• **TASK STATEMENT**:
Search the entries below for "Problem: How does Y55→G/T56→N fare in CDR2?". Give that line and all the lines after it again, exactly, through the last, without pictures.

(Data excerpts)
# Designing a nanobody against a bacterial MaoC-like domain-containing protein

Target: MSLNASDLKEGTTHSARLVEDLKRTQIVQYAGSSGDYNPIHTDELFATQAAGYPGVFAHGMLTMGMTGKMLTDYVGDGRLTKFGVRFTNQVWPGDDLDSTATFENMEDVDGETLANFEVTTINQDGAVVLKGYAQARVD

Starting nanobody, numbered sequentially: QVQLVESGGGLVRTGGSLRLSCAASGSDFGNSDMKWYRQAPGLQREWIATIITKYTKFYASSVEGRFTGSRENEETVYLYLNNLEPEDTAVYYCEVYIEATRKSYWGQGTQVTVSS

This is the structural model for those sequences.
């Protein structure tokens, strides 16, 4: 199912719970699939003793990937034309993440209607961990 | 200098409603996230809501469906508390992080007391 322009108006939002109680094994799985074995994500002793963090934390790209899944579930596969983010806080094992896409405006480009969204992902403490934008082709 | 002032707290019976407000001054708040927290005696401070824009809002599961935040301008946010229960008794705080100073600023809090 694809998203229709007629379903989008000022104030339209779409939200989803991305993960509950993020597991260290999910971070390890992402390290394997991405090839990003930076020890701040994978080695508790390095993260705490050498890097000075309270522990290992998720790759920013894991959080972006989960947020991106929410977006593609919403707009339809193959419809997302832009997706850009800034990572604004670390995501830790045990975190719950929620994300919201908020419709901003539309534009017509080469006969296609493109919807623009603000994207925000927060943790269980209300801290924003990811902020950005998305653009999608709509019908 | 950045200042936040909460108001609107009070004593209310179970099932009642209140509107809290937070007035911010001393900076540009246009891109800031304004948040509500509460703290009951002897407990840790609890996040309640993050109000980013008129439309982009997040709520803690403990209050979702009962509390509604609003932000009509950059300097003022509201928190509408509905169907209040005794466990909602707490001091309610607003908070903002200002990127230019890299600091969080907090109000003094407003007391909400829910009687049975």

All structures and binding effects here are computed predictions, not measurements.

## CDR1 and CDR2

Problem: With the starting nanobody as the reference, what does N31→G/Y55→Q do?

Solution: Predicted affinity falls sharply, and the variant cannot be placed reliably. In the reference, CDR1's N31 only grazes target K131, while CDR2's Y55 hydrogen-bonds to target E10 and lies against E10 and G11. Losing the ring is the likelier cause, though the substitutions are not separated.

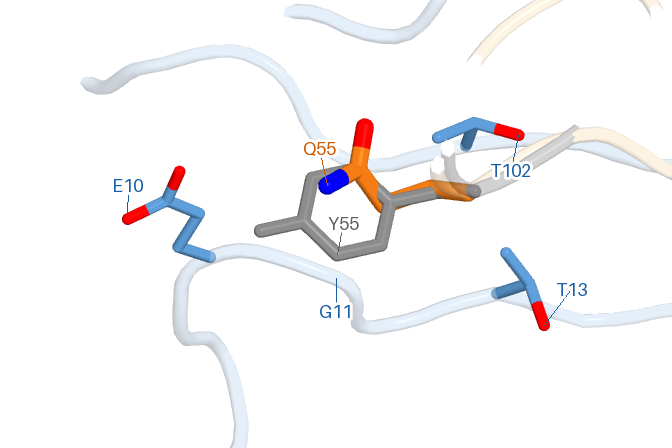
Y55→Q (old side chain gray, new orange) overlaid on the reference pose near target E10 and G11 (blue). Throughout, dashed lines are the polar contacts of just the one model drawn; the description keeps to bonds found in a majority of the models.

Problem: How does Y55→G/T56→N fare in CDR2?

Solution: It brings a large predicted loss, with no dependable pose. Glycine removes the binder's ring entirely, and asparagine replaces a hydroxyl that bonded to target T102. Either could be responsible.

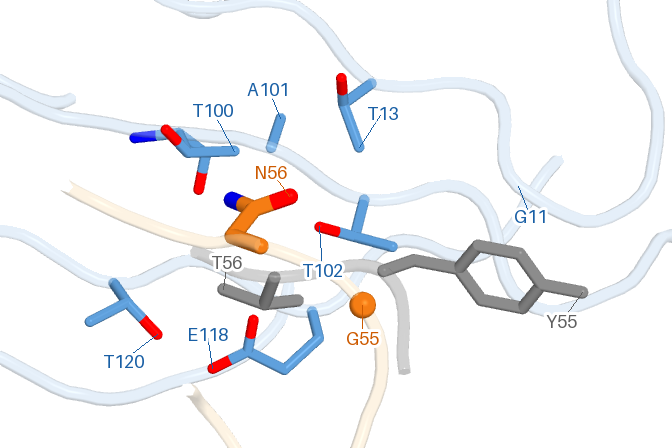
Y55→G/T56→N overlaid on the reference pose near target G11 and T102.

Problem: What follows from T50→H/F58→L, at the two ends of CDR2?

• **SOLUTION TO THE PROBLEM**:
Problem: How does Y55→G/T56→N fare in CDR2?

Solution: It brings a large predicted loss, with no dependable pose. Glycine removes the binder's ring entirely, and asparagine replaces a hydroxyl that bonded to target T102. Either could be responsible.

Y55→G/T56→N overlaid on the reference pose near target G11 and T102.

Problem: What follows from T50→H/F58→L, at the two ends of CDR2?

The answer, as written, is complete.